A serpent sly, a fox’s grin,
His chaos spreads where he has been.
Yet in his tricks, a lesson lies—
To see the truth through veiled disguise.

For though his deeds may shatter peace,
And sow confusion without cease,
His clever hands reshape the way,
A spark that births another day.

Oh, Loki, wily, sharp, and sly,
A fire that flickers, never dies.
Your cunning path, both curse and boon,
A dance beneath the shifting moon.

2025 ©️

Poetry

The Petition of Hel.

Through the veil of mist, she treads,
Where all light fades and shadows wed.
Across the fjords of jagged stone,
A mother walks, but not alone.

For grief, her constant guide and ghost,
Has led her where all lost souls coast.
To Helheim’s gates, dark and grim,
She prays the Goddess will hear her hymn.

Her heart, a vessel made of flame,
Burns with her lost child’s given name.
With every step, her body shakes,
But her love for him will never break.

The air is cold, the winds are wild,
Yet nothing chills like death of child.
The ancient gates of Helheim groan, But still she calls, though all alone.

“Hel, great Goddess of the dead,
Return my child,” the mother pled.
“Take my life, my breath, my days,
But let him walk in the sun’s warm rays.”

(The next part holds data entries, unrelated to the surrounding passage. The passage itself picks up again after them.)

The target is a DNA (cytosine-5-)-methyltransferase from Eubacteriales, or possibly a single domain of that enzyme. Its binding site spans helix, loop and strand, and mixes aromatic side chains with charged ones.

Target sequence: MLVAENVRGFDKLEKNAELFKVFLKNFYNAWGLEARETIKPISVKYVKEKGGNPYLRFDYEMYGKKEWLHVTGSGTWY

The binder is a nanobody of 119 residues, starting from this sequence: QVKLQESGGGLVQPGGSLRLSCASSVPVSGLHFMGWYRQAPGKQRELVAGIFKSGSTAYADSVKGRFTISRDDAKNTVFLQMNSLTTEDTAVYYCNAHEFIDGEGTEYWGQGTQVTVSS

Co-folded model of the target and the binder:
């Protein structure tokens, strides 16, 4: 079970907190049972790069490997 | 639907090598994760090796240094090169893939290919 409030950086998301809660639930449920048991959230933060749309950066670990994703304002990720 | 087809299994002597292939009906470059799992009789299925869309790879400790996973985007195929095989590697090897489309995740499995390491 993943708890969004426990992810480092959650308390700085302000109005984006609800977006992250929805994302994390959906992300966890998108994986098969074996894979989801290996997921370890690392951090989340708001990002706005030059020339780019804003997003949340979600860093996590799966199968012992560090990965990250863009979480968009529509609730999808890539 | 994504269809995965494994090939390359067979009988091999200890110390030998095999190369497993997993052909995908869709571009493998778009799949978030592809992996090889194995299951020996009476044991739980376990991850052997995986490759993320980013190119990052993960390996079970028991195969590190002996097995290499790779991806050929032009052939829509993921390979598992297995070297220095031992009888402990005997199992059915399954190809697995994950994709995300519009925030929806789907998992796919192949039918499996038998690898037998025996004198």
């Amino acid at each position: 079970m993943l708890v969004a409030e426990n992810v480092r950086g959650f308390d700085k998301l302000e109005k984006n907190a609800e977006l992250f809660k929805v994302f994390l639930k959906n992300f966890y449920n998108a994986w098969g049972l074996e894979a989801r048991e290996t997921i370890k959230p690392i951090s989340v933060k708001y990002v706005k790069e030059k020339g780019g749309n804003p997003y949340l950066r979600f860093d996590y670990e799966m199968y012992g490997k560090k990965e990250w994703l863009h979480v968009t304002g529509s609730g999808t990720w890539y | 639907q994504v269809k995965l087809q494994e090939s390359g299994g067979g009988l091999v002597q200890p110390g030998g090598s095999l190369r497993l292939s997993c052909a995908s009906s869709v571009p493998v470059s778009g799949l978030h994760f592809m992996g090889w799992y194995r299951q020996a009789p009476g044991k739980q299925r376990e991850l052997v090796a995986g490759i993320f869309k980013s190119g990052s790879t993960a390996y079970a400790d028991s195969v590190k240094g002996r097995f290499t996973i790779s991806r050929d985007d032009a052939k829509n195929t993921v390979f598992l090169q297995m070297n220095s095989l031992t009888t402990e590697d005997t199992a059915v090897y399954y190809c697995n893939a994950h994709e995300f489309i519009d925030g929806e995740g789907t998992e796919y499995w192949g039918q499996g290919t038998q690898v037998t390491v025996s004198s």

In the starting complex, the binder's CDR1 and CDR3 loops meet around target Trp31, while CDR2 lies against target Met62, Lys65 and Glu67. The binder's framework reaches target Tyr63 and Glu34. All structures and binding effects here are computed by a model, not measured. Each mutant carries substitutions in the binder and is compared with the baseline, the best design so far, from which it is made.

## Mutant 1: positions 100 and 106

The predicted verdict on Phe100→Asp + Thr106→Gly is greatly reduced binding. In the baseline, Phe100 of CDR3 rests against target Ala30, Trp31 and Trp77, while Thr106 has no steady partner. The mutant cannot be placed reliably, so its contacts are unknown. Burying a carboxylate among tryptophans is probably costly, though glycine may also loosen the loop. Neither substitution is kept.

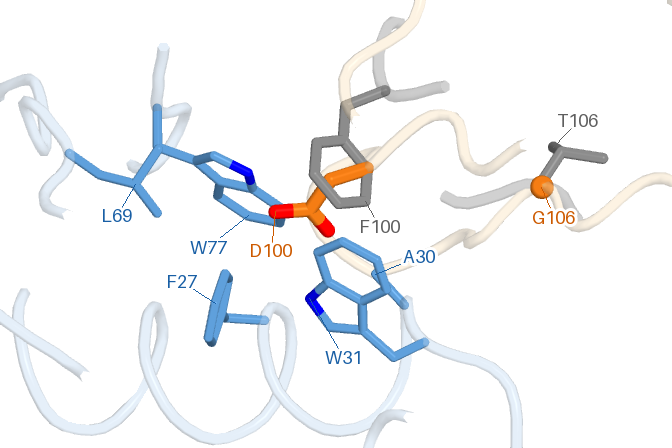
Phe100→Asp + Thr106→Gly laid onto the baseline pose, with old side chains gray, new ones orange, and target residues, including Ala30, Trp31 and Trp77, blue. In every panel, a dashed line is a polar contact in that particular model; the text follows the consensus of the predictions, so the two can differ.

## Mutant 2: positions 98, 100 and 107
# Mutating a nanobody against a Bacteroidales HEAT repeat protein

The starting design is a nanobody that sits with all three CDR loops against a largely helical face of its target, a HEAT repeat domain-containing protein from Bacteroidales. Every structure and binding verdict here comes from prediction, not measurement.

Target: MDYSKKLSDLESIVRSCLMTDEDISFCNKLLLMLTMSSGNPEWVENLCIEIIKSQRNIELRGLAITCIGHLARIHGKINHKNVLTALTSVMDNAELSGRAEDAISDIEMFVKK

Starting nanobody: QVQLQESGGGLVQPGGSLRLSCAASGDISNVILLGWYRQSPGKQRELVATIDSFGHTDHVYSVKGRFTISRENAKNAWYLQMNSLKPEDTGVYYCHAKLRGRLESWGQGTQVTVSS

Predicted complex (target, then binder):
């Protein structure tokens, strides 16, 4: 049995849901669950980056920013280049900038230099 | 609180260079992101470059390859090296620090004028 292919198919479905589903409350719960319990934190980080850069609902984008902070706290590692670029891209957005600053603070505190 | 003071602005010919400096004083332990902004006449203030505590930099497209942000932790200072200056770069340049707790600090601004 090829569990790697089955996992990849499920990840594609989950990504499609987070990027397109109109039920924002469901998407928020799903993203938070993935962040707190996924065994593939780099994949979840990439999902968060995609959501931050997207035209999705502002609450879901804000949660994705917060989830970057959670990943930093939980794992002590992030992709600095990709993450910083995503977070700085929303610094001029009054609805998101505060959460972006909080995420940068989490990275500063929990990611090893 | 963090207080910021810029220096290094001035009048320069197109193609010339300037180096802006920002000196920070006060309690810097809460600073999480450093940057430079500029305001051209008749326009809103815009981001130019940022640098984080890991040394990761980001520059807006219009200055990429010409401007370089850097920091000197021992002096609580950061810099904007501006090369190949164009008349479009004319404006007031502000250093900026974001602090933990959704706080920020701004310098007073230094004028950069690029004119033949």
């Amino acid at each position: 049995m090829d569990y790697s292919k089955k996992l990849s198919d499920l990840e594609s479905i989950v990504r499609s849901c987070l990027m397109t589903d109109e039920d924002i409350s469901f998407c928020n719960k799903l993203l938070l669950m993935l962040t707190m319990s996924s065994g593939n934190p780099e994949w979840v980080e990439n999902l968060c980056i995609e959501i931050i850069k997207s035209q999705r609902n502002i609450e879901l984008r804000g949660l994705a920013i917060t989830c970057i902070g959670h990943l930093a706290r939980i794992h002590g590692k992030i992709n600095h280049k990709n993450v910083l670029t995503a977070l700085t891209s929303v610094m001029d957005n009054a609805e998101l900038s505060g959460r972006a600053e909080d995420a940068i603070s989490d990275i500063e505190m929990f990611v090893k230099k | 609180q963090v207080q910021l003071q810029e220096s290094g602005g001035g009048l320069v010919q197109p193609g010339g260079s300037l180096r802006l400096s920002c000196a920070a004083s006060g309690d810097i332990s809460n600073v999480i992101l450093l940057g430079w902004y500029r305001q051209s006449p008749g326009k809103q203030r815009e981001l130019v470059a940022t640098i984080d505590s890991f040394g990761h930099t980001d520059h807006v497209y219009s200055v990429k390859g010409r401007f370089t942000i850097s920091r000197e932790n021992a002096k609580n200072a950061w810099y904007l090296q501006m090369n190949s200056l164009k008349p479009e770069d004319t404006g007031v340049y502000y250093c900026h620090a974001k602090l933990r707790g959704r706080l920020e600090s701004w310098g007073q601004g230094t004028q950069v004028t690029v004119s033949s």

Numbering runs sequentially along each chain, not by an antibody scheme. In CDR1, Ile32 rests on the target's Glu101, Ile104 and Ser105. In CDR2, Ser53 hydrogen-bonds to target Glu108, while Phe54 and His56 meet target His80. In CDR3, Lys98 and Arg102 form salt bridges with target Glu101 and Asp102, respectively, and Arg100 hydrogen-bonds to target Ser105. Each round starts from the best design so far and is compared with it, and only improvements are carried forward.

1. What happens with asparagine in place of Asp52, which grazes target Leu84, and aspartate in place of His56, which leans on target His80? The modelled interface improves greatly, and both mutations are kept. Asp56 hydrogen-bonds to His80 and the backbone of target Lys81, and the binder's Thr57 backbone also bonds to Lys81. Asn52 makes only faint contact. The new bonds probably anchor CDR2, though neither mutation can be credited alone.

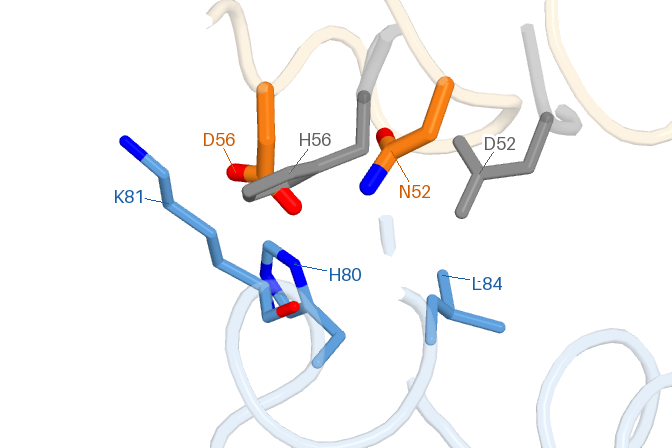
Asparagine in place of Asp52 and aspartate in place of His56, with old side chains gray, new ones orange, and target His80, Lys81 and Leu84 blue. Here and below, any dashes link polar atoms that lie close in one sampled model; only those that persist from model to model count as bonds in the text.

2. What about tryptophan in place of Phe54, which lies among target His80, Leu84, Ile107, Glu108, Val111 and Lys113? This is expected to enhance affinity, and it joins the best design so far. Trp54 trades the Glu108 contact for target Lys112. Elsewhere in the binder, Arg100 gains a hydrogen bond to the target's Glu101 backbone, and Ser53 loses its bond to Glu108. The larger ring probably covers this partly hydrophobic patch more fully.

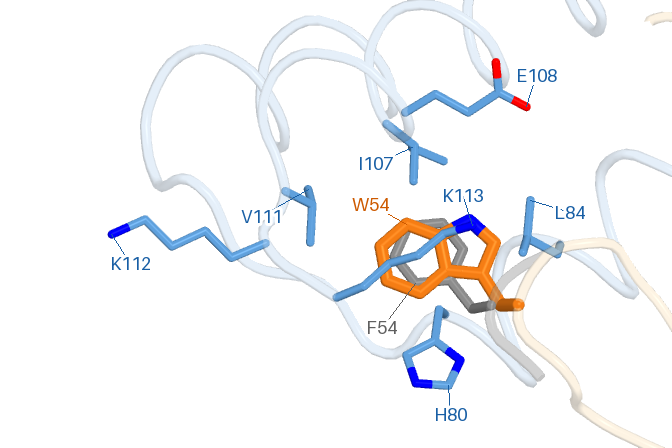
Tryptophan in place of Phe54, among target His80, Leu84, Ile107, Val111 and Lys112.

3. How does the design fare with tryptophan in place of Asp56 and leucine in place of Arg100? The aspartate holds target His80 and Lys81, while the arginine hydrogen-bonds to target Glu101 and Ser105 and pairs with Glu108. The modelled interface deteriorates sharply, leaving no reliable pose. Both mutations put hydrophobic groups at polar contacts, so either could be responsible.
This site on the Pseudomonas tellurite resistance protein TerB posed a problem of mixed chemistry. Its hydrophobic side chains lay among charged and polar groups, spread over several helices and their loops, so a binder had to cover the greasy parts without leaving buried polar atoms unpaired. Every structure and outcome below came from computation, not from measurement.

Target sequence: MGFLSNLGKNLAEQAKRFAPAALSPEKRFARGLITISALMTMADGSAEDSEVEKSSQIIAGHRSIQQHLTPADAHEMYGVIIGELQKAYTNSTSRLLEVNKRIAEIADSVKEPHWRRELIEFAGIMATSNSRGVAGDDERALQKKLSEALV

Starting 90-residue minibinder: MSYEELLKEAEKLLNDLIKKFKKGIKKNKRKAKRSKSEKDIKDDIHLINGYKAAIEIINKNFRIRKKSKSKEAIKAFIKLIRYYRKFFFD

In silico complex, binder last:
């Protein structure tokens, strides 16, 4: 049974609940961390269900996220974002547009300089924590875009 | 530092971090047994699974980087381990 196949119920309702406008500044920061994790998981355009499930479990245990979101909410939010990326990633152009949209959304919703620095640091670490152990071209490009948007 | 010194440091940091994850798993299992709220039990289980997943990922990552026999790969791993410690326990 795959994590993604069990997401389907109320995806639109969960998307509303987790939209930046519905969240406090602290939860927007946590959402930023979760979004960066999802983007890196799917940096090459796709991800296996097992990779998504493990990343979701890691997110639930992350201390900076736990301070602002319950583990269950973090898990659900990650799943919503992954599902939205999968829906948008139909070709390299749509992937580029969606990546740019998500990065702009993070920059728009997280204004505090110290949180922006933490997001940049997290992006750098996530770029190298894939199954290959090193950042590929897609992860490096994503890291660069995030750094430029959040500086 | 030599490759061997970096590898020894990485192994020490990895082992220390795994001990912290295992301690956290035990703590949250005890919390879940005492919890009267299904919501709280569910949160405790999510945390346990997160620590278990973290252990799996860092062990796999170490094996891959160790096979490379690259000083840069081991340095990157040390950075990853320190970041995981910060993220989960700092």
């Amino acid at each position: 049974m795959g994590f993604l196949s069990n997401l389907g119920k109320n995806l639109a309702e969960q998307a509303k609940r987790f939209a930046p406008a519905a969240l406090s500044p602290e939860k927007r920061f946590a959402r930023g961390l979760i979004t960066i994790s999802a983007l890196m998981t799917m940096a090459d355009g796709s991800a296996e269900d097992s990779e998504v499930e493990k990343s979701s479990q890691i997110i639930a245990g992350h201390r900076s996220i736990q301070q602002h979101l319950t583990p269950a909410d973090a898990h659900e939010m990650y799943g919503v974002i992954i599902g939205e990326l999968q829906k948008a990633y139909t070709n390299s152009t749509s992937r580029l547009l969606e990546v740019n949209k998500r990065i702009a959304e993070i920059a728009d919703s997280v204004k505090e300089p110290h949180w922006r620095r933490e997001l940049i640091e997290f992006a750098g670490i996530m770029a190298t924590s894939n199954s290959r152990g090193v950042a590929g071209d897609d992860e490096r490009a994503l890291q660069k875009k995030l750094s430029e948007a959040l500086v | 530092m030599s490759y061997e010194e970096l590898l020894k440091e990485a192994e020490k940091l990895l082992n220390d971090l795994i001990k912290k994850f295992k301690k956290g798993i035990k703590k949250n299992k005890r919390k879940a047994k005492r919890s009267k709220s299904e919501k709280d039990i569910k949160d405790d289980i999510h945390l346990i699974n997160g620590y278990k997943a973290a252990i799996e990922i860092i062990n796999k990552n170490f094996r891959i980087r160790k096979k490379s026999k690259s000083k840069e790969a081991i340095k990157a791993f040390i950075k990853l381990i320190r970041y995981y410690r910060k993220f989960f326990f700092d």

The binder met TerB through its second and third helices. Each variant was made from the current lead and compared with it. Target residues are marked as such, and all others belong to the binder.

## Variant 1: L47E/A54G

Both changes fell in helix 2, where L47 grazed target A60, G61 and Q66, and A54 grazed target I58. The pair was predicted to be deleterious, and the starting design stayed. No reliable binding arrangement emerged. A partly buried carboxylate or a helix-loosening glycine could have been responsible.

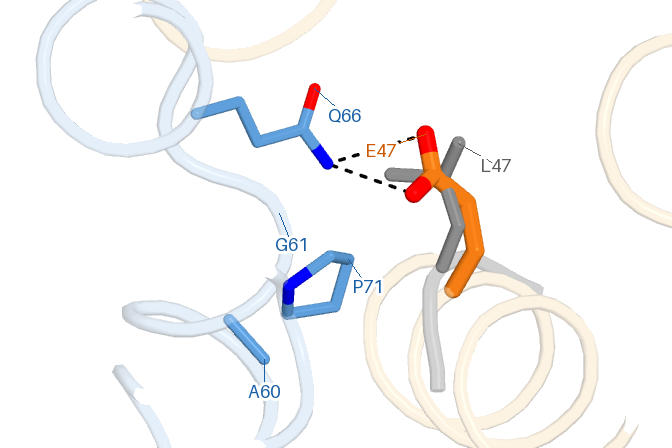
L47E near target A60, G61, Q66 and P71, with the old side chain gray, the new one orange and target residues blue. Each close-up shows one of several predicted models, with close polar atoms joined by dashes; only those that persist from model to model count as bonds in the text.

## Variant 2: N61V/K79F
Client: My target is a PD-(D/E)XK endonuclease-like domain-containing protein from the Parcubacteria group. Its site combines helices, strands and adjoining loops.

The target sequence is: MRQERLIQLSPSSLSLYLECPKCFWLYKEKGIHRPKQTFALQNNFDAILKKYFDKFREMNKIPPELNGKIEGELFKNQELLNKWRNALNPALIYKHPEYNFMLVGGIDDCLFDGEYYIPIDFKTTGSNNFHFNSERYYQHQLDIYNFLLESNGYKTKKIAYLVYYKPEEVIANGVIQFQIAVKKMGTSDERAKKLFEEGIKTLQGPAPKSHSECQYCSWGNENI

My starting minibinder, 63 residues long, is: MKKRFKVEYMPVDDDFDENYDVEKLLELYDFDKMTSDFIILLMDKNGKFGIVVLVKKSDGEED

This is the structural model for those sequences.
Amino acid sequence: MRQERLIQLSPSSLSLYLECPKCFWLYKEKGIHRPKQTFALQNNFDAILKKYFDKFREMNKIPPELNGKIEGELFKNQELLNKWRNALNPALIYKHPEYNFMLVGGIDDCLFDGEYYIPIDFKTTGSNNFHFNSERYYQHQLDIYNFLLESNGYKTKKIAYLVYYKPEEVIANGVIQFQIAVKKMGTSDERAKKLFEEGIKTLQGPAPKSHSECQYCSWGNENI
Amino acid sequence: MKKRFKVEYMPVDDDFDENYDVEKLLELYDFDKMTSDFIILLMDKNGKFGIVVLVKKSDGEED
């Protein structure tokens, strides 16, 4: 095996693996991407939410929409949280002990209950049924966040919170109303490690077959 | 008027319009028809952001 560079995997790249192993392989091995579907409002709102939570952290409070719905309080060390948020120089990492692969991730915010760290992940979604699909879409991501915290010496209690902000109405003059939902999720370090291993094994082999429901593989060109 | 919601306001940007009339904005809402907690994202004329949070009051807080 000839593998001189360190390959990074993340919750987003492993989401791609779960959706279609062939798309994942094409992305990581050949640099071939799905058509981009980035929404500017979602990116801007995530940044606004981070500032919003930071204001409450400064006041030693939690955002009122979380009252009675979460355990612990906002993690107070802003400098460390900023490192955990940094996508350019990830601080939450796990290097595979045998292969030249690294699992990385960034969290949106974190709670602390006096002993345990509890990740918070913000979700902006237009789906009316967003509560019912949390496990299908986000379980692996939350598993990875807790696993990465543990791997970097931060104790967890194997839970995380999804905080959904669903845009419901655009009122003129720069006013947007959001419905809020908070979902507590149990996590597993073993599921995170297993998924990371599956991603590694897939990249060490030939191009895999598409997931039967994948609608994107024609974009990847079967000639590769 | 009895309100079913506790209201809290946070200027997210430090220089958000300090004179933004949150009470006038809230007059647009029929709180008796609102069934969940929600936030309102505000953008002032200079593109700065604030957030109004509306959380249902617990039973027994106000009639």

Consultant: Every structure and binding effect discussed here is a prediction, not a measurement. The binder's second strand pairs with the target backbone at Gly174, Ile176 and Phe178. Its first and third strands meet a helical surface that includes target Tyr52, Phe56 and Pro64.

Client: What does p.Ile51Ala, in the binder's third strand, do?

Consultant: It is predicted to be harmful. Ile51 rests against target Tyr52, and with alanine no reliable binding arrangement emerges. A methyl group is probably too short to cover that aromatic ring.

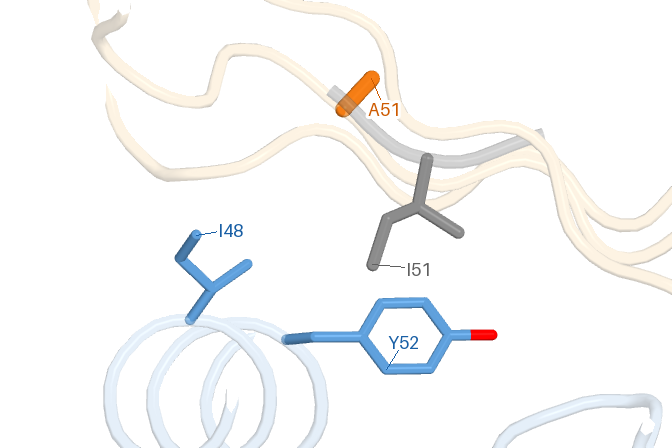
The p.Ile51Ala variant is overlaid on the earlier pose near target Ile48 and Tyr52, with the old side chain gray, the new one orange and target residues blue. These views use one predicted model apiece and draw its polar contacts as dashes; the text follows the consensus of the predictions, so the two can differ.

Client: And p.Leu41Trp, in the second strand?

The silence lingers, thick and still,
As if the earth absorbs her will.
From shadows deep, Hel makes her way,
Her face half-pale as winter’s day.

“I cannot give what fate has sealed,
For death is a truth that can’t be repealed.
But mother, strong with heart so true,
I will grant one gift to you.”

The child appeared, a fleeting spark,
His eyes aglow in the endless dark.
One moment more, one final kiss,
Hel’s precious gift, a fleeting bliss.

Then darkness wrapped him in its shroud,
And silence fell, so harsh and loud.
The mother wept, but rose again,
She had held her child in Helheim’s den.

She turned and left that shadowed realm,
Her heart a bruised and battered helm.
But though she walks through life alone,
She carries him—her flesh, her bone.